The bayonets on AK-47s were permanently secured under the barrel by a bolt. Caudell hadn’t brought his forward at any time during the Wilderness fighting. Neither had any other Confederates he remembered seeing. Now several men paused to deploy them. With black men ahead, bullets were not enough for them. Seeing black men in uniform made it literally war to the knife.
As far as Caudell was concerned, any man with a rifle musket in his hands, be he white, black, or green, was a deadly enemy so long as he wore a blue coat. Still as if on parade, half the Yankee skirmishers—now they were close enough for Caudell to tell they were Negroes with his unaided eye—brought their Springfields to their shoulders in smooth unison and fired a volley at Caudell and his comrades.
The range was still long; had Caudell been leading that Federal skirmish line, he would not have had his men shoot so soon. Even so, a couple of men from the skirmish line fell, groaning and cursing at the same time. The Negroes who had fired began to reload; those who had not raised their weapons to volley again.
“Give it to ‘em!” Caudell shouted. All the other company skirmish leaders yelled orders that meant the same thing.

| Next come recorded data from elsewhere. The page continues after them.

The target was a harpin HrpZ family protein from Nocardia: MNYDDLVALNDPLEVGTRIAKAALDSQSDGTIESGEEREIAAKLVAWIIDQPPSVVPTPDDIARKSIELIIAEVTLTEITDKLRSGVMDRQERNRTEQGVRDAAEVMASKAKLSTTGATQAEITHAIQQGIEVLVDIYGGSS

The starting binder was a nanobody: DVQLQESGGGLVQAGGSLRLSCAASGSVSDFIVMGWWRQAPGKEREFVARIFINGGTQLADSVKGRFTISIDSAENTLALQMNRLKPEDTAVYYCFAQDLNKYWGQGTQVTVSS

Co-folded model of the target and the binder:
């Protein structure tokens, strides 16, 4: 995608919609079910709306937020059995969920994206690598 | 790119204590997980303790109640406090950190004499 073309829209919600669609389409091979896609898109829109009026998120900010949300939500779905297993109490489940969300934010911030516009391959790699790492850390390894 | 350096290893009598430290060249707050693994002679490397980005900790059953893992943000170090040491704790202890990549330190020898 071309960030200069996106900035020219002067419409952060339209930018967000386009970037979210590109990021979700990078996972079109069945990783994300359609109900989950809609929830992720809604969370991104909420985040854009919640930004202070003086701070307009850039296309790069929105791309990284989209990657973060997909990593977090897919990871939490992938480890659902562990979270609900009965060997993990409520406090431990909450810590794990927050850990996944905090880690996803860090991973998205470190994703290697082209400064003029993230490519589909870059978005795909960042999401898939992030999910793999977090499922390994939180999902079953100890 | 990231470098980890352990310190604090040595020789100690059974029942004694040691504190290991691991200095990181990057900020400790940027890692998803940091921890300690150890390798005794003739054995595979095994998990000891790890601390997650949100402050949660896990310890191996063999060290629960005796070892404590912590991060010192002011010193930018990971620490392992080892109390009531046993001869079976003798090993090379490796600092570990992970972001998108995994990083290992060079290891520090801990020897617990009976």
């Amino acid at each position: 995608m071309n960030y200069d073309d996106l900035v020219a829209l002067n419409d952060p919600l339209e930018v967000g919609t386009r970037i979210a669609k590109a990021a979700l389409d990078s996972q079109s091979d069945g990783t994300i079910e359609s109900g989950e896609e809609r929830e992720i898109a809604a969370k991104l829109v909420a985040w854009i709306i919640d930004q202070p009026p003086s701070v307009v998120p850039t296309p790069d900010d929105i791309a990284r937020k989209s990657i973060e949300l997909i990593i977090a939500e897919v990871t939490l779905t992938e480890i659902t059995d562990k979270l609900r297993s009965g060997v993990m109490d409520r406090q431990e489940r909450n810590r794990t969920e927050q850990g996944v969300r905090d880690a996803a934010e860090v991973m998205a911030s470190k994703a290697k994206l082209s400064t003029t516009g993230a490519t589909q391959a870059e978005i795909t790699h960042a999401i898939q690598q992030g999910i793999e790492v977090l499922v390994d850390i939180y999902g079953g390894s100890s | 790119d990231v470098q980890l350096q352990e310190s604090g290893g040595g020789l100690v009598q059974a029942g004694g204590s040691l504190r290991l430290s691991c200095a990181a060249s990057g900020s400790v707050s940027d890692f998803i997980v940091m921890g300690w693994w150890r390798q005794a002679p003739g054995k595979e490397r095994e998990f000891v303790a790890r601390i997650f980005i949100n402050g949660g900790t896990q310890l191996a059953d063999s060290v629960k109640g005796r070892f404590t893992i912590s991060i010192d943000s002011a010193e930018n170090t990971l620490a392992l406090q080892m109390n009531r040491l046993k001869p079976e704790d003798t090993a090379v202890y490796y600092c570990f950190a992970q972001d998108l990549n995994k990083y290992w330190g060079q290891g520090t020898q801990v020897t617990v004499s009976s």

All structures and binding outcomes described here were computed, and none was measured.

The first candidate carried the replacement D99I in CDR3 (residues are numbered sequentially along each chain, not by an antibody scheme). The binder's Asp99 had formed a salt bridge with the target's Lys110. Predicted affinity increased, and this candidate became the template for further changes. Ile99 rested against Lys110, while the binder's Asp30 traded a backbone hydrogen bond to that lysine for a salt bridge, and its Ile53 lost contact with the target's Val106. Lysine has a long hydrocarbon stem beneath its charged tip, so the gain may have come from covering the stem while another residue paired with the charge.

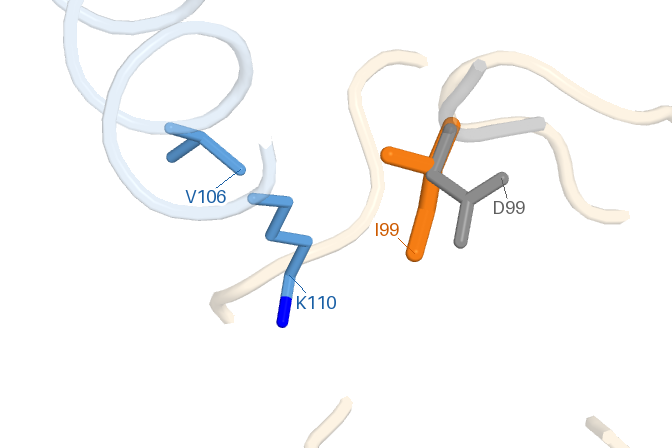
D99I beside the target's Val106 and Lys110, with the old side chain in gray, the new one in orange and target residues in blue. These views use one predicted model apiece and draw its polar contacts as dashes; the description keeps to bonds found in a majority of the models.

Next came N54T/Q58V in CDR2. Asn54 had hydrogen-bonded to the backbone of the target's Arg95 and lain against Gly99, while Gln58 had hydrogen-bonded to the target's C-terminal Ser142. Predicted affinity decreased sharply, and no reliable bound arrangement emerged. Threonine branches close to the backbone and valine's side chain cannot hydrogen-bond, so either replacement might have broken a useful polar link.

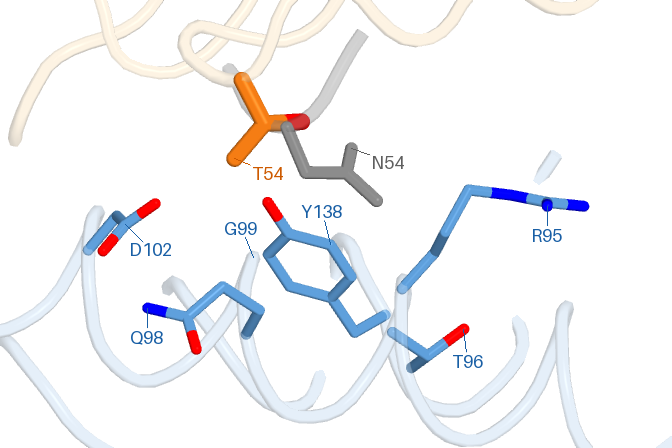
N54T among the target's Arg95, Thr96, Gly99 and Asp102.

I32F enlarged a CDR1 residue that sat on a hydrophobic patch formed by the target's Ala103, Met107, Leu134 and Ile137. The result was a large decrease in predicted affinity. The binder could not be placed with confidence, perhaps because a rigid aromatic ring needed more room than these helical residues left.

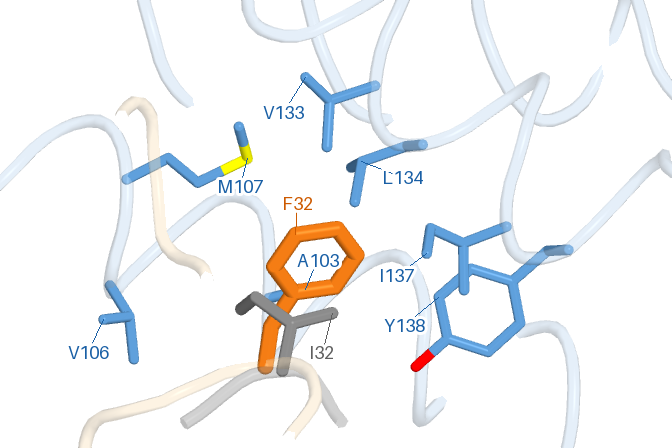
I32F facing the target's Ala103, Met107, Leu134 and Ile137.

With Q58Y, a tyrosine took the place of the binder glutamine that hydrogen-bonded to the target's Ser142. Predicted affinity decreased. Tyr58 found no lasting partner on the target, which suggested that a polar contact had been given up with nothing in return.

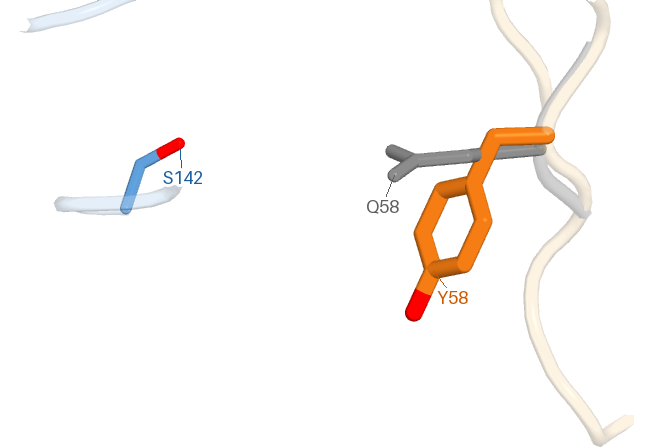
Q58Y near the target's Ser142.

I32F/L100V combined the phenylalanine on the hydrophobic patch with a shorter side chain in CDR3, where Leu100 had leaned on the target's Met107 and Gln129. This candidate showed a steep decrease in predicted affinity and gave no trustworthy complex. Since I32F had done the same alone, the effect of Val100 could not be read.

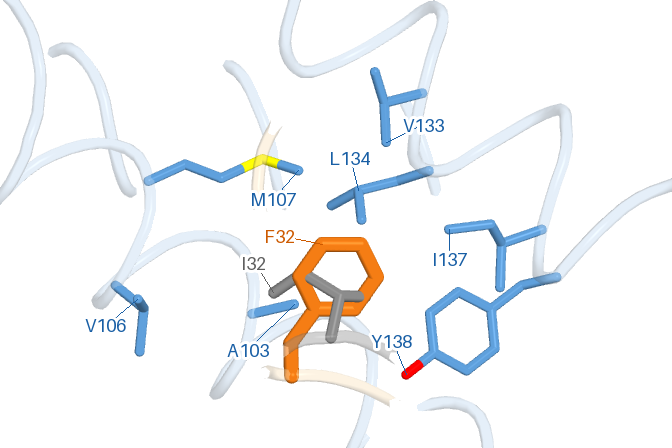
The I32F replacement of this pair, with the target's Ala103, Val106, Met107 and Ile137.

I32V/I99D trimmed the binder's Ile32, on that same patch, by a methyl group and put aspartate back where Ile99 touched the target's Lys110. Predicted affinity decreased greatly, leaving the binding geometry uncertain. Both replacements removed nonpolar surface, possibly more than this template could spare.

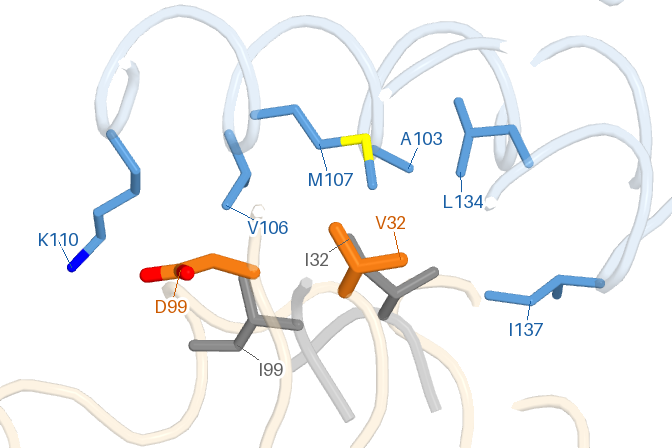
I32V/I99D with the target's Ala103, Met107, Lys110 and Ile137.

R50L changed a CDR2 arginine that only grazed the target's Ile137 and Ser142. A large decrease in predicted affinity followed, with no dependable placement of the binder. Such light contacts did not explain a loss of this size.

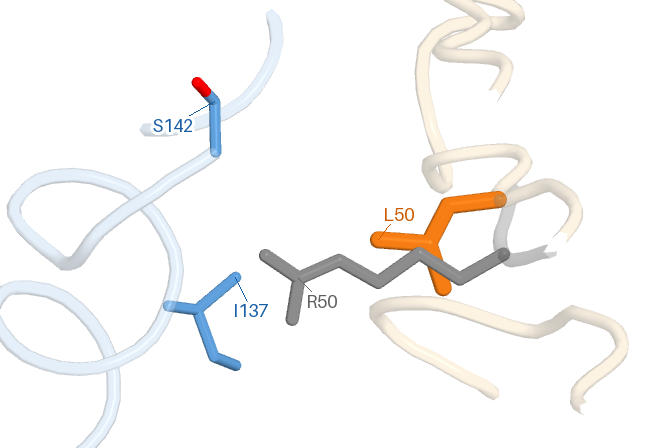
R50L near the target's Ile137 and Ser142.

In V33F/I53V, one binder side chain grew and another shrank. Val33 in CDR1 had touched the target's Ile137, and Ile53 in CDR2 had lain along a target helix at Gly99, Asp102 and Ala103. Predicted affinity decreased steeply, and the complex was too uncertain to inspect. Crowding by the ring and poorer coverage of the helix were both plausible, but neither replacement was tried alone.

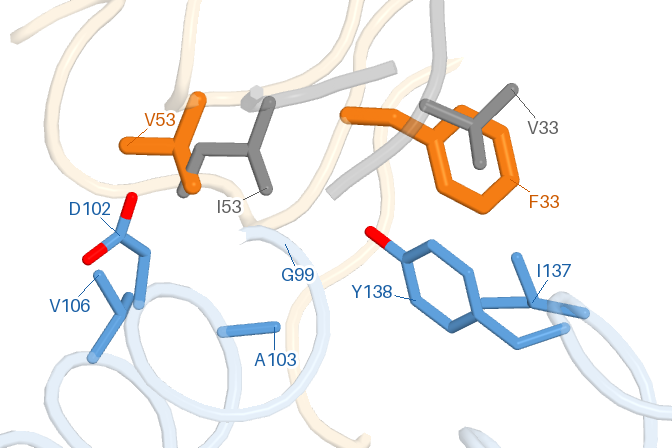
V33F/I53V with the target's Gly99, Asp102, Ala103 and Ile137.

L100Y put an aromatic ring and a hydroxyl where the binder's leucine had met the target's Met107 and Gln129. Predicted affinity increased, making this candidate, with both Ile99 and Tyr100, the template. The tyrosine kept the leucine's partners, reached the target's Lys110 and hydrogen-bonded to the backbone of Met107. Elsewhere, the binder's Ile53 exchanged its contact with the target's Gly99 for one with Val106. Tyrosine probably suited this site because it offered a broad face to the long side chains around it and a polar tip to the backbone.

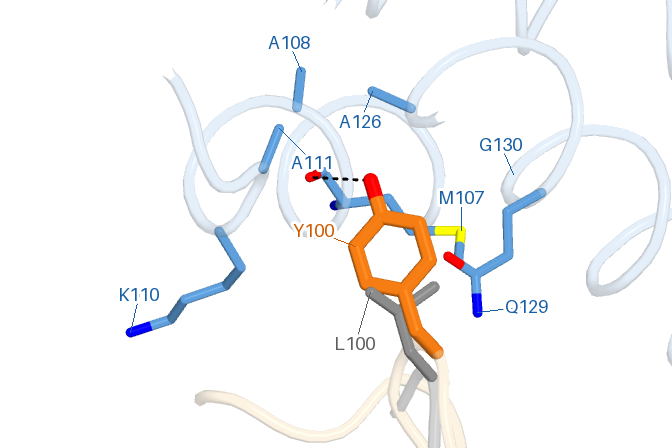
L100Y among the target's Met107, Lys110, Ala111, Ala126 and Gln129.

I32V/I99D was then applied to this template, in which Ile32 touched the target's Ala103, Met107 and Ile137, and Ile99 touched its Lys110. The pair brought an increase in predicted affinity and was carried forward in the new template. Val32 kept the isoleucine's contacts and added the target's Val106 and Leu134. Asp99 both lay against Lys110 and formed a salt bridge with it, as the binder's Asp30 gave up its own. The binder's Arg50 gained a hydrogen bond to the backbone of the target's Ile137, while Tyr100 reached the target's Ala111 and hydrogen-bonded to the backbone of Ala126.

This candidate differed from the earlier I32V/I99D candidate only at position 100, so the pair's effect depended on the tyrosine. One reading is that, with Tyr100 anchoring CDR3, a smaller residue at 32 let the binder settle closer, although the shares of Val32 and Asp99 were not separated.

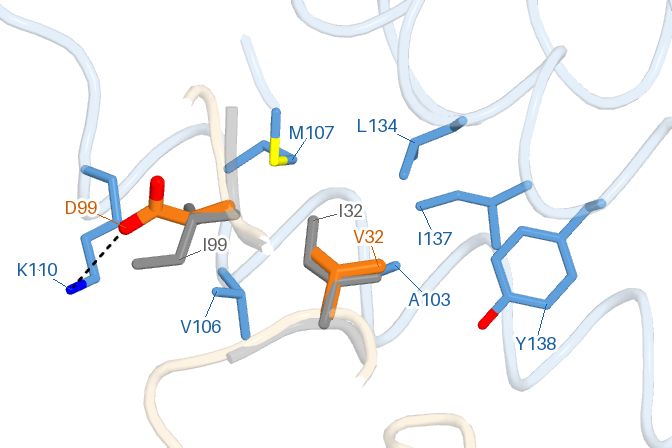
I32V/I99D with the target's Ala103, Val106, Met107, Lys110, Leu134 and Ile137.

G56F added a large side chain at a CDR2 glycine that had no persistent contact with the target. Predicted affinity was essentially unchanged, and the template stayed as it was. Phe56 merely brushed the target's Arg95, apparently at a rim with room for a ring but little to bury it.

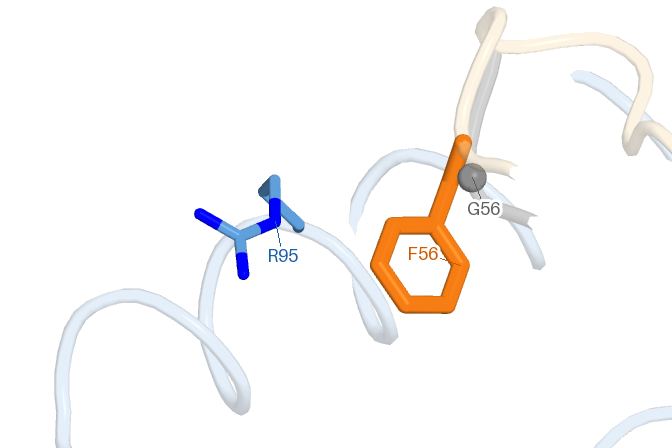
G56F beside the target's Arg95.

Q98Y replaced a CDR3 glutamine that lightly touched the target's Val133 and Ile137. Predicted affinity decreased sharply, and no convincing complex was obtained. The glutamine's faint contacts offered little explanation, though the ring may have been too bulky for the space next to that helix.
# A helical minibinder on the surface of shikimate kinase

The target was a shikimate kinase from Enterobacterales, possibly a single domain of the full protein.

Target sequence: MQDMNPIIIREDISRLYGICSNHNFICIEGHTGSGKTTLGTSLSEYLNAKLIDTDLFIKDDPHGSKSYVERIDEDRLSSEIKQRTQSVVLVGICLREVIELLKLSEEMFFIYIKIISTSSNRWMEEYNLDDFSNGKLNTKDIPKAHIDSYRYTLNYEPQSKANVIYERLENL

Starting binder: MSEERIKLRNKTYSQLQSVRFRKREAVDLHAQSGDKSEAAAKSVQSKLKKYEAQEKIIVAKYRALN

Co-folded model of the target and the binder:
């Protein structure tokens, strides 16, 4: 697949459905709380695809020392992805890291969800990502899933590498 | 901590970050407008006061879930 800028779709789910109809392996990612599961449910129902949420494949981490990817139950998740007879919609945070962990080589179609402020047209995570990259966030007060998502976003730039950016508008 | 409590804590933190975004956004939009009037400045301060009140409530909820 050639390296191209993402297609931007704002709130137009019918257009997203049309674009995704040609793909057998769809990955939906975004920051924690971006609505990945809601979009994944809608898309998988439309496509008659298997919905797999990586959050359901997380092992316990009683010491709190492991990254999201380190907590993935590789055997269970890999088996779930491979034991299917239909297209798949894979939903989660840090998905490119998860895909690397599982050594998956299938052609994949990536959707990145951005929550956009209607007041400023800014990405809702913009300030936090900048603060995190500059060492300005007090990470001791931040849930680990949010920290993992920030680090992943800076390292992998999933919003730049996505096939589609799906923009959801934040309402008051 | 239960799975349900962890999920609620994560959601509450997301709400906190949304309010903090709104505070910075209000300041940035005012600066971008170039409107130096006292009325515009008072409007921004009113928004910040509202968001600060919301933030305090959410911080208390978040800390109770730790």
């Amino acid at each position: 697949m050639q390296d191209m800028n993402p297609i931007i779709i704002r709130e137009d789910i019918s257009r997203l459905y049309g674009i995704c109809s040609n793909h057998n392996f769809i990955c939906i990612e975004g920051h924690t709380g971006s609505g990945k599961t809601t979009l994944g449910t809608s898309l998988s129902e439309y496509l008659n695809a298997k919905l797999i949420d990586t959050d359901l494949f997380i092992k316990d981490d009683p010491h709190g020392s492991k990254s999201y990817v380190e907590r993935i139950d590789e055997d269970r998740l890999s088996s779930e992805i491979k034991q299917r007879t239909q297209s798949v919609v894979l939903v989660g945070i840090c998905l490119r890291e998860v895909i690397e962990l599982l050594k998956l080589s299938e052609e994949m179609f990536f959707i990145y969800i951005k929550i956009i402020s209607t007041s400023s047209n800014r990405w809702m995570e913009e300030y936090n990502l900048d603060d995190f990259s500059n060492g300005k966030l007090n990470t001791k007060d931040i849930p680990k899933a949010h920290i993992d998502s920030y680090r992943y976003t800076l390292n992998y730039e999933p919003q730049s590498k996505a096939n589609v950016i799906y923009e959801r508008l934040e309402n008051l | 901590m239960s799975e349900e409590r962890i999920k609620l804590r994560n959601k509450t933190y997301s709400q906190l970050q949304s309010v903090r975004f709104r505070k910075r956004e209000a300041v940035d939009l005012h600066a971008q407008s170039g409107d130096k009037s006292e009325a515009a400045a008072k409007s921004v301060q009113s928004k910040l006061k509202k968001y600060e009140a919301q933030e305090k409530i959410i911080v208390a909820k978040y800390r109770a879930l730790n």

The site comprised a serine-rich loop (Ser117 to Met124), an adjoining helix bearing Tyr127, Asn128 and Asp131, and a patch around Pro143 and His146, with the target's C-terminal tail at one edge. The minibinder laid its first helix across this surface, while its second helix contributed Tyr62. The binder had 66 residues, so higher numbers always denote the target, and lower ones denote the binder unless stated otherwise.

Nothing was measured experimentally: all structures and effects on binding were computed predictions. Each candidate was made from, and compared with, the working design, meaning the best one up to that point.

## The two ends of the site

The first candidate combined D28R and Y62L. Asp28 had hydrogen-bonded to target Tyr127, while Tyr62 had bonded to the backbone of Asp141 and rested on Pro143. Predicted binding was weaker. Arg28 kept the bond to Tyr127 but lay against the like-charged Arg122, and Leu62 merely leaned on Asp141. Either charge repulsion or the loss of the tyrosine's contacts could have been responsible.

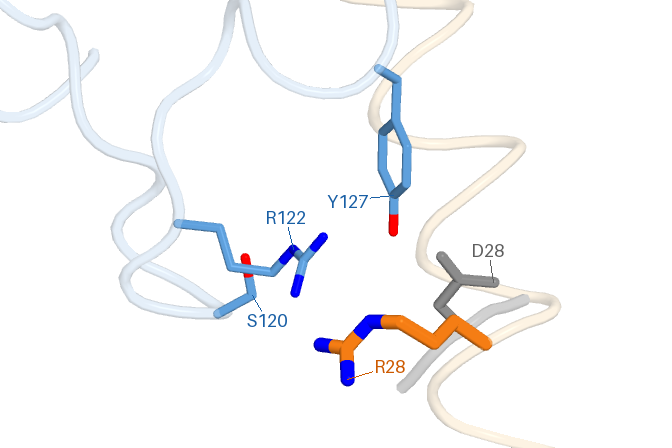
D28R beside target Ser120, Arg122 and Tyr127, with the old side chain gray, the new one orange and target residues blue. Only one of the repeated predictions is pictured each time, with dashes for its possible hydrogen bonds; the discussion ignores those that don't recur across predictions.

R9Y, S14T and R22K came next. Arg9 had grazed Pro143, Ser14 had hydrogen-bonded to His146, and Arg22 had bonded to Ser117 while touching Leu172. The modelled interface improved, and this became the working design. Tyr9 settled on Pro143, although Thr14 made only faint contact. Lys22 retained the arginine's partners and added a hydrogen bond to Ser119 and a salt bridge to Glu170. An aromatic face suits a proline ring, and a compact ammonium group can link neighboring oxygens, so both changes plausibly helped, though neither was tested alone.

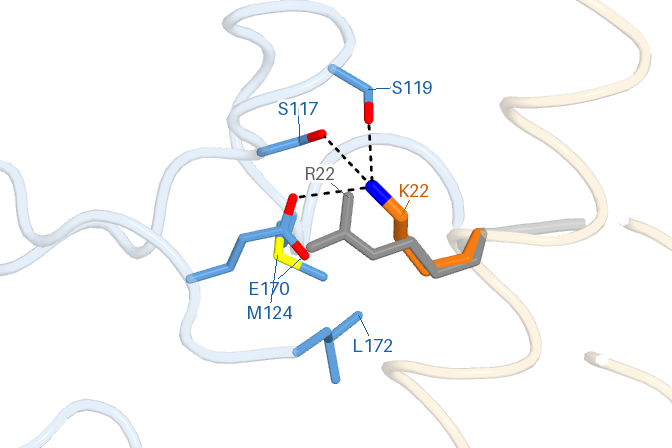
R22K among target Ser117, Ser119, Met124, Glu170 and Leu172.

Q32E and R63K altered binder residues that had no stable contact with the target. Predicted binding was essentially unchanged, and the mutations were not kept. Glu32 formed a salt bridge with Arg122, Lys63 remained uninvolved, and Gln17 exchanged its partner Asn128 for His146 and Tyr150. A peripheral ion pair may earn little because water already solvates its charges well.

Caudell raised his own rifle and started firing while he advanced on the Negro skirmishers. They began to drop as the Confederates’ repeaters filled the air in their neighborhood with bullets. The blacks still on their feet, though, kept loading and firing as coolly as any veterans. A couple of white men with swords—officers, Caudell supposed—shouted commands to them. Those officers soon fell. They would have been natural targets on any skirmish line and were all the more so here because of whom they led. But even after they went down, their black soldiers continued to fight steadily.